Омуты и отмели - страница 13
– Могу, но мне тогда придется с нею уезжать. Я не умею на расстоянии держать, а что она выкинет, когда опомнится, мне даже представить страшно.
– Может, мне с ней поговорить? – спросил Митя и покраснел.
– Не поможет.
– Ну ладно, ехать так ехать, – мрачно сказал Анатолий, подумав, что эта Лёшкина Муся будет почище его собственной Киры. И вот ты подумай: Кирку любили мало, эта же вся залюбленная и забалованная, а результат – один. Черт знает, что такое! Как этих детей воспитывать? Но раздумывать особенно было некогда.
– Лёш, тебе придется с нами поехать, потому что Аркаша дальше этот колхоз повезет. Я думаю, влезем в две машины. Берите с собой только самое необходимое, все купите там, я Фросе карту дам. А мы с тобой еще кое-что закупим и вернемся. Поедем мы до железки, посадим всех в поезд на Питер…

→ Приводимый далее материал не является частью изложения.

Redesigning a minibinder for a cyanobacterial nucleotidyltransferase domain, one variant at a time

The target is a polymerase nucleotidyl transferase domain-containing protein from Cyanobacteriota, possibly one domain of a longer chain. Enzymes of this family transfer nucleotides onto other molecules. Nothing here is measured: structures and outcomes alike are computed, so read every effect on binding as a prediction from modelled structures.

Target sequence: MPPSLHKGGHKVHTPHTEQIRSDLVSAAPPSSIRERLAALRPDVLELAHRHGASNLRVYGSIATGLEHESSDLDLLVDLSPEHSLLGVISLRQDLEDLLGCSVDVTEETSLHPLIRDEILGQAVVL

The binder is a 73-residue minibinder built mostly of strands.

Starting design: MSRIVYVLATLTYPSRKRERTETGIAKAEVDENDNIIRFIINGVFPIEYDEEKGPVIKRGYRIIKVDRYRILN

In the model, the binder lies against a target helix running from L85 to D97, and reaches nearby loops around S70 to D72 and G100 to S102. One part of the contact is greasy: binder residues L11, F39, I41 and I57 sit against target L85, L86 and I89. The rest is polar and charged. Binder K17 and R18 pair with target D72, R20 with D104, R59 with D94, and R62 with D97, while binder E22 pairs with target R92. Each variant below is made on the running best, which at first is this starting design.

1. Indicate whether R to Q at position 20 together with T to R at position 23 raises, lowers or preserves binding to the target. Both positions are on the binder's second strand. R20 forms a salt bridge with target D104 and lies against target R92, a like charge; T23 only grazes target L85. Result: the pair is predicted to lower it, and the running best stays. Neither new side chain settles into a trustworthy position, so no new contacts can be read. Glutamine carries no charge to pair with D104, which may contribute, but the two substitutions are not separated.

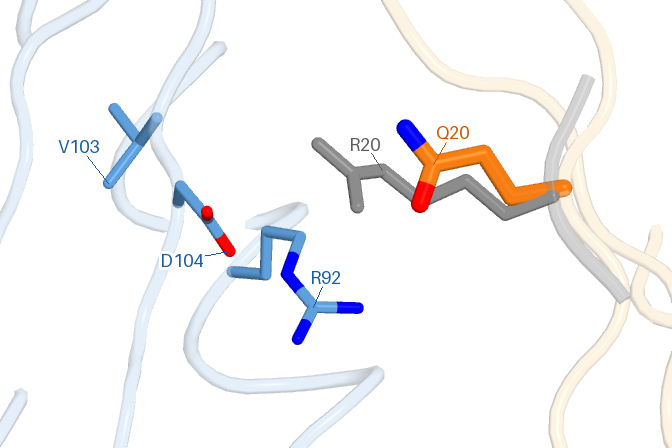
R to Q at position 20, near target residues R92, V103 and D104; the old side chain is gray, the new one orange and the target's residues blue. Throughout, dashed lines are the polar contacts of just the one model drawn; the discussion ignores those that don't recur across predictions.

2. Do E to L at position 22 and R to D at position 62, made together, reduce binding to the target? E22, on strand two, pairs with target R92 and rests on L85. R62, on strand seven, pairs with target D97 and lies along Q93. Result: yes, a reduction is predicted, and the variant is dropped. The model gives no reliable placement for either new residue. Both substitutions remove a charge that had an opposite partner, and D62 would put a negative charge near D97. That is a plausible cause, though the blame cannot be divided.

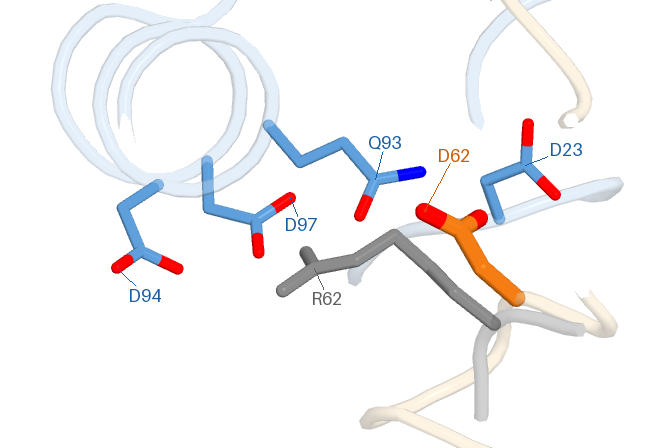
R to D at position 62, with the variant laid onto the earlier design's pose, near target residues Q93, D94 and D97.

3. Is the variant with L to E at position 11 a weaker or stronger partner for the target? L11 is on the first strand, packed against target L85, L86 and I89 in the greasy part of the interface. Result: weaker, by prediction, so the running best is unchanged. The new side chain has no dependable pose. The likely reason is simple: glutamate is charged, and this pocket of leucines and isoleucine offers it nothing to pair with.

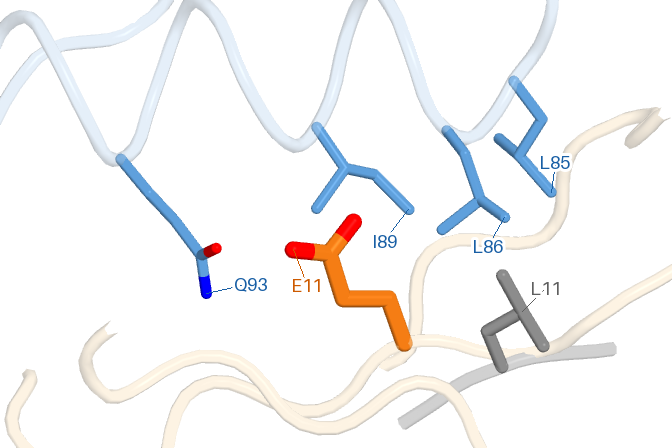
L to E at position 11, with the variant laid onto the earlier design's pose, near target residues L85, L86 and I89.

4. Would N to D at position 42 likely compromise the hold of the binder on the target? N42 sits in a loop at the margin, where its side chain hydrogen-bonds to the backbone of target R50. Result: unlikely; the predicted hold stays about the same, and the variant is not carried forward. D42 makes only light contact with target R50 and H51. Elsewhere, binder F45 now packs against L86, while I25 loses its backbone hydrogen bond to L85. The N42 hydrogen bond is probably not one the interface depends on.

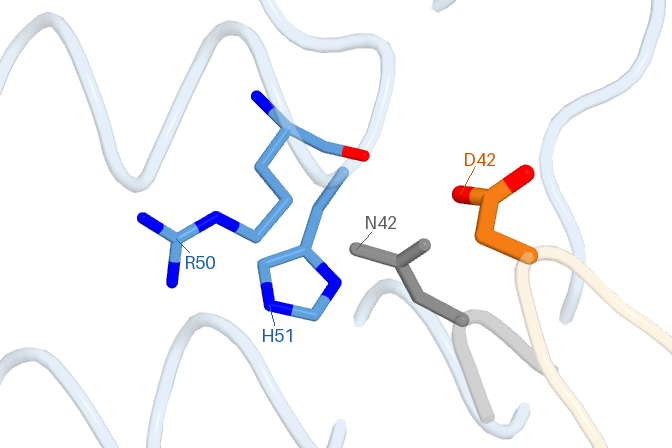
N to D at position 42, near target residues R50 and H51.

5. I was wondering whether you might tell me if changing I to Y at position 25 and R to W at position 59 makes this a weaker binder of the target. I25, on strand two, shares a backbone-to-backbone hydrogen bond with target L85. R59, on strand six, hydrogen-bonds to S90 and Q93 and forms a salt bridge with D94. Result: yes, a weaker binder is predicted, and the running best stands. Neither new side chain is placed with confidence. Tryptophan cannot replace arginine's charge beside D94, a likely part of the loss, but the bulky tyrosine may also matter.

– Почему в Петербург? – удивилась Марина.
– Марин, в Москве – ад, а в Питере жить можно. Я договорился, в Петергофе поселятся, там Финский залив, вообще хорошо. Давайте, собирайте детей. Так, что еще? Черт, мы же машину так и не разгрузили. Ребята, пошли, поможете.
Все разошлись в разные стороны, стараясь не смотреть на Лешего, который сидел с закрытыми глазами. Марина подошла, обняла его сзади, помассировала ему грудь, плечи и спину, поводила пальцами по голове – постепенно он отошел и вздохнул.
– Пойдем со мной!
– Надо… надо ехать.
– Время есть, пойдем.
Юля смотрела на нее просительным взглядом, и Марина кивнула ей на ходу:
– Юлечка, я поработаю с Илюшей. Сейчас, подожди немножко, ладно?

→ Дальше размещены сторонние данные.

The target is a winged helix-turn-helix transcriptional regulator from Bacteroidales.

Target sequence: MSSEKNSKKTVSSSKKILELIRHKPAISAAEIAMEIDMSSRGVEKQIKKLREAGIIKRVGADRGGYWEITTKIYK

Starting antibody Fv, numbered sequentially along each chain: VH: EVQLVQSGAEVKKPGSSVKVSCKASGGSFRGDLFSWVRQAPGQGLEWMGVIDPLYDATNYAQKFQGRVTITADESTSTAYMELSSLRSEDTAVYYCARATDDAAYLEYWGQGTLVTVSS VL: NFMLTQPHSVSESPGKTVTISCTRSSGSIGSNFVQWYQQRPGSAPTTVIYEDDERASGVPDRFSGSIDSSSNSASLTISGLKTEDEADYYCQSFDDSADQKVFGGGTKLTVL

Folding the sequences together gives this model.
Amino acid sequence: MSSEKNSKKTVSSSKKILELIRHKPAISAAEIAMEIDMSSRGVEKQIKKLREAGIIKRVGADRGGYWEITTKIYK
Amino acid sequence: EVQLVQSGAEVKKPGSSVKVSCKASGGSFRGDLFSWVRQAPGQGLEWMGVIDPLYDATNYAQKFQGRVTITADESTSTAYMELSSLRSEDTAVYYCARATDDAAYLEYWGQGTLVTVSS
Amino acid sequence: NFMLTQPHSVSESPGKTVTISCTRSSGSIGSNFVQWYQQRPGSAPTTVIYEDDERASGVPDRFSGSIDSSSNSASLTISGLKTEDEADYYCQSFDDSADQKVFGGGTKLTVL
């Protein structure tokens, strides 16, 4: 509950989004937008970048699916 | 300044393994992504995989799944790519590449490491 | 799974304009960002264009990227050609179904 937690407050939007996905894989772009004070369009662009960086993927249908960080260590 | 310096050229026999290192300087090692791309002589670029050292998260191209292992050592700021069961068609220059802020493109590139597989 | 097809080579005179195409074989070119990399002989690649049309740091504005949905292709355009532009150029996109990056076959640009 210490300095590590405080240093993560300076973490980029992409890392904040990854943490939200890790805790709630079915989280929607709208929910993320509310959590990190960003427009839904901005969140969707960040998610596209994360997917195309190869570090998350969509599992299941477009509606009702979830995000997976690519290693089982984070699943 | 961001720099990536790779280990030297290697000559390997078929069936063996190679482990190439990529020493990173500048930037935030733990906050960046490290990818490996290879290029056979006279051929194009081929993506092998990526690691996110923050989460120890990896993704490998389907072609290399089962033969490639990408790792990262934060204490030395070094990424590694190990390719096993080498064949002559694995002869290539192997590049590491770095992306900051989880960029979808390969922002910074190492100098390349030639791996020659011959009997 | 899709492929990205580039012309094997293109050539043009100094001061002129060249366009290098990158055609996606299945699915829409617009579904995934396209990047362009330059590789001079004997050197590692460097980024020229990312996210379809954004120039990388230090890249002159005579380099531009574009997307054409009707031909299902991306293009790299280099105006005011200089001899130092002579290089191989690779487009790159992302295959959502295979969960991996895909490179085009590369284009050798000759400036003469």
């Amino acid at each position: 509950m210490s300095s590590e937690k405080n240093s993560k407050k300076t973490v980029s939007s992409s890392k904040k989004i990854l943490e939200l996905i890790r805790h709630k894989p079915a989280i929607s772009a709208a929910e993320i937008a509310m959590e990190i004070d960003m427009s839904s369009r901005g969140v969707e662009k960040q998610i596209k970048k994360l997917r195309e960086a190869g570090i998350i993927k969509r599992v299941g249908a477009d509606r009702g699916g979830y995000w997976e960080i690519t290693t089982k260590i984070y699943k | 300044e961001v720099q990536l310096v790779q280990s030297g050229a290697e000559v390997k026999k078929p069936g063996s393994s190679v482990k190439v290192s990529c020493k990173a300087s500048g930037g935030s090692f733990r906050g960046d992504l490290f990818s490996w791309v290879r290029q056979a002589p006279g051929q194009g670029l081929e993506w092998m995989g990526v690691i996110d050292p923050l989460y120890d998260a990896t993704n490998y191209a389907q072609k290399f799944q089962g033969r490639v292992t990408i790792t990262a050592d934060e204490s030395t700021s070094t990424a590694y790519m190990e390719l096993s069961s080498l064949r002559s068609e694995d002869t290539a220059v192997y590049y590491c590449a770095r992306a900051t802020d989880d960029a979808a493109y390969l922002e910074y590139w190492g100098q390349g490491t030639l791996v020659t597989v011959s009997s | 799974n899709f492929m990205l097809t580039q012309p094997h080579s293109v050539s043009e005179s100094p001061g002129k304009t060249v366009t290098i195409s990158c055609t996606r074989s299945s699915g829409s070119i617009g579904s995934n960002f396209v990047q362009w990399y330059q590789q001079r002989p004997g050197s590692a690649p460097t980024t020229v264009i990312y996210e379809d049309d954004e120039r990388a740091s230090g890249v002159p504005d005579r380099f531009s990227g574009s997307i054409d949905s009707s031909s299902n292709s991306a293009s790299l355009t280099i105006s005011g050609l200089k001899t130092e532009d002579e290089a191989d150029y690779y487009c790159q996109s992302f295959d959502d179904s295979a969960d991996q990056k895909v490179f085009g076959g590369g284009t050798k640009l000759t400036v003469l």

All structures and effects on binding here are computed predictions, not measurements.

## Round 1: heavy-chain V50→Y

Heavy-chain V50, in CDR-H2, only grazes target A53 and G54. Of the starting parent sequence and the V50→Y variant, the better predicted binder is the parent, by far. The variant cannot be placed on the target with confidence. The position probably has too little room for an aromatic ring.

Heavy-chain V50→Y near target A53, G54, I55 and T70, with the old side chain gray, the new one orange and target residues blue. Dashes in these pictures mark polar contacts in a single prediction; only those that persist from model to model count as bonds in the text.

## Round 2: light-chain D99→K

Юля кивнула. Илюша всегда очень тяжело переносил разлуку с матерью, пугался и нервничал, но Марина умела его «настроить». К Юле подошел бледный и потерянный Аркаша, совершенно непохожий на себя:
– Юля! Вы должны уехать, вы все. Я за вами и приехал. Юля, пожалуйста, умоляю тебя!
– Нам уже места не хватит в машине, – сказала Юля, с холодным интересом рассматривая Аркашу.
– Я останусь! Потом уеду!
Митя встал перед матерью, заслонив ее от отца. Они некоторое время смотрели друг на друга, такие похожие – и такие разные! Одного роста и склада, оба рыжие, носатые и слегка лопоухие, только у Аркаши глаза карие, а у Мити – медовые, цвета темного золота.

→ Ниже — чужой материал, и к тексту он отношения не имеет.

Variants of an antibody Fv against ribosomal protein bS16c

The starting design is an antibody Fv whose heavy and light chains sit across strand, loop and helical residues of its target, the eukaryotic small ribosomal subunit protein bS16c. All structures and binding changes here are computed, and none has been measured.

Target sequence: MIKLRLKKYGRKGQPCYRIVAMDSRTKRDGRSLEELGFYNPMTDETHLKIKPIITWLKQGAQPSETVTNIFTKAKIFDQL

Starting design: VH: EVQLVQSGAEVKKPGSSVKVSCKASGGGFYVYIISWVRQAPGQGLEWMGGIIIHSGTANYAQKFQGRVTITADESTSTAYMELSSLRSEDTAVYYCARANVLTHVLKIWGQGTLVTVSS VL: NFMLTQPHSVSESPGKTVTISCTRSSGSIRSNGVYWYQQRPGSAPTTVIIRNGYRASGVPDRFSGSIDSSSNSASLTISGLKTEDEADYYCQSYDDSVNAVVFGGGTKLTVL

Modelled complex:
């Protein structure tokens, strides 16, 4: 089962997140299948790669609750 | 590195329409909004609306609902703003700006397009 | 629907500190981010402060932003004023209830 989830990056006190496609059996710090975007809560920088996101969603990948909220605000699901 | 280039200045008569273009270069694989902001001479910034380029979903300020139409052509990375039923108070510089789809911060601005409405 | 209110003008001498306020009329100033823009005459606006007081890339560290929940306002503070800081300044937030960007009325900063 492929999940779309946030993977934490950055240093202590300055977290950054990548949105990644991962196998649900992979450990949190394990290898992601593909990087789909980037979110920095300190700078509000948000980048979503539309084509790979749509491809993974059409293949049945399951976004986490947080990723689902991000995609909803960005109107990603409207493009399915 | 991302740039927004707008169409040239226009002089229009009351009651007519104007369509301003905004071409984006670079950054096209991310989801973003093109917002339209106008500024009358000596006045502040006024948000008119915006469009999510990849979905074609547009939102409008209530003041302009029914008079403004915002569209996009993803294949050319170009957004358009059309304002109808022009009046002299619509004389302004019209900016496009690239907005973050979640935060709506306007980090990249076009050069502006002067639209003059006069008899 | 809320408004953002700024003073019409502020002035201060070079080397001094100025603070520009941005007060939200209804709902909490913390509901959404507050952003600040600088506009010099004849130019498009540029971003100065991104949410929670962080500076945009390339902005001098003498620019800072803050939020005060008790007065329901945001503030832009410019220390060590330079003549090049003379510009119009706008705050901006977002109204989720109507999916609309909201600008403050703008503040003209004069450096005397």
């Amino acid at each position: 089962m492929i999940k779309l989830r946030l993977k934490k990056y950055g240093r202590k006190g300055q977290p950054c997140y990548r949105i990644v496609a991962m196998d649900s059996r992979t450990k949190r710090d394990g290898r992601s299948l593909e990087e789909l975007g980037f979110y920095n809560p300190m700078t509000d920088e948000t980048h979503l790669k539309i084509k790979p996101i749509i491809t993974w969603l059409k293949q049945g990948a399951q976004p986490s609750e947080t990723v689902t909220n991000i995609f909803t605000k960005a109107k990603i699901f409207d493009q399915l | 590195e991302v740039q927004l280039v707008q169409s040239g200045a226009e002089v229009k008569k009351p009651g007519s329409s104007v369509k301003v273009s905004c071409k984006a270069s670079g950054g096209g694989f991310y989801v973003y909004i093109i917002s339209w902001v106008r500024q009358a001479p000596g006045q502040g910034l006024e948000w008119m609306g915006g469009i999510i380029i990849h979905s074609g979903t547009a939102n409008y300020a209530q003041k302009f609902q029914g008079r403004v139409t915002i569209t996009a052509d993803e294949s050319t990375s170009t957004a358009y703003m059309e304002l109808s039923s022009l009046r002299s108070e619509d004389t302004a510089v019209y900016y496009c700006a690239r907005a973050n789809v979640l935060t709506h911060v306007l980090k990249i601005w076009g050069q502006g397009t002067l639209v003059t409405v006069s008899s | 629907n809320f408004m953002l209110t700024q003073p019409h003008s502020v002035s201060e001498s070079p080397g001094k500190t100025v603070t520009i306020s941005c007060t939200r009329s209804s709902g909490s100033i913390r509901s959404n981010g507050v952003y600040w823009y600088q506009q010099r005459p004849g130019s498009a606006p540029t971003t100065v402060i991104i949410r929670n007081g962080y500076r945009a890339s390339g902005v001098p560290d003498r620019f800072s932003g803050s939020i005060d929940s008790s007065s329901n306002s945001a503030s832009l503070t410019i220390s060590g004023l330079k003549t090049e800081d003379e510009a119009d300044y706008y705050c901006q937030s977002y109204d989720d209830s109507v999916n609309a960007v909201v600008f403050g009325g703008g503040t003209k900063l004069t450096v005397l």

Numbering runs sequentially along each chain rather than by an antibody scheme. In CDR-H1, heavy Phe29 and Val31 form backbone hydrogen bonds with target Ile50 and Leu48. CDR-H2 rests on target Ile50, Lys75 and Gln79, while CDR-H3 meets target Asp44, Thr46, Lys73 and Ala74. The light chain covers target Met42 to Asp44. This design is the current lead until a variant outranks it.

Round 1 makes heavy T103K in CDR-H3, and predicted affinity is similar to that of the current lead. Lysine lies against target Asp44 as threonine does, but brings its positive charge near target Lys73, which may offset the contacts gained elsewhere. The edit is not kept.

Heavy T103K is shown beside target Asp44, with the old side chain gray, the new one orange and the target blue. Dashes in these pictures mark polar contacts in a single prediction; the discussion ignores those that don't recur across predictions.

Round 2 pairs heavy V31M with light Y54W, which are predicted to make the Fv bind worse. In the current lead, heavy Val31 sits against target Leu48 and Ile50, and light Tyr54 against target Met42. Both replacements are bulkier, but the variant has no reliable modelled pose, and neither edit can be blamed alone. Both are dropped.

– Пойдем, мам! О чем нам с ним разговаривать? – Митя увел Юлю, обняв ее за плечи, а Аркаша с отчаяньем смотрел им вслед. Юля вдруг остановилась и оглянулась на Аркашу, сузив глаза:
– Подожди-ка, Митя! Я сейчас!
Она пошла обратно мимо Аркадия, решившего было, что она передумала, и обратилась к Анатолию, который что-то налаживал в кабине:
– Анатолий Владимирович, я могу вам доверять? Вам и Аркадию? Он не заберет ребенка? Илюшу?
Анатолий медленно выпрямился и тяжело взглянул на Юлю:
– Не любишь ты меня. А я – на твоей стороне. Не бойся, не заберет. Ему не жить тогда, он знает.
– Спасибо.
– Пожалуйста, – Анатолий усмехнулся и опять полез в кабину.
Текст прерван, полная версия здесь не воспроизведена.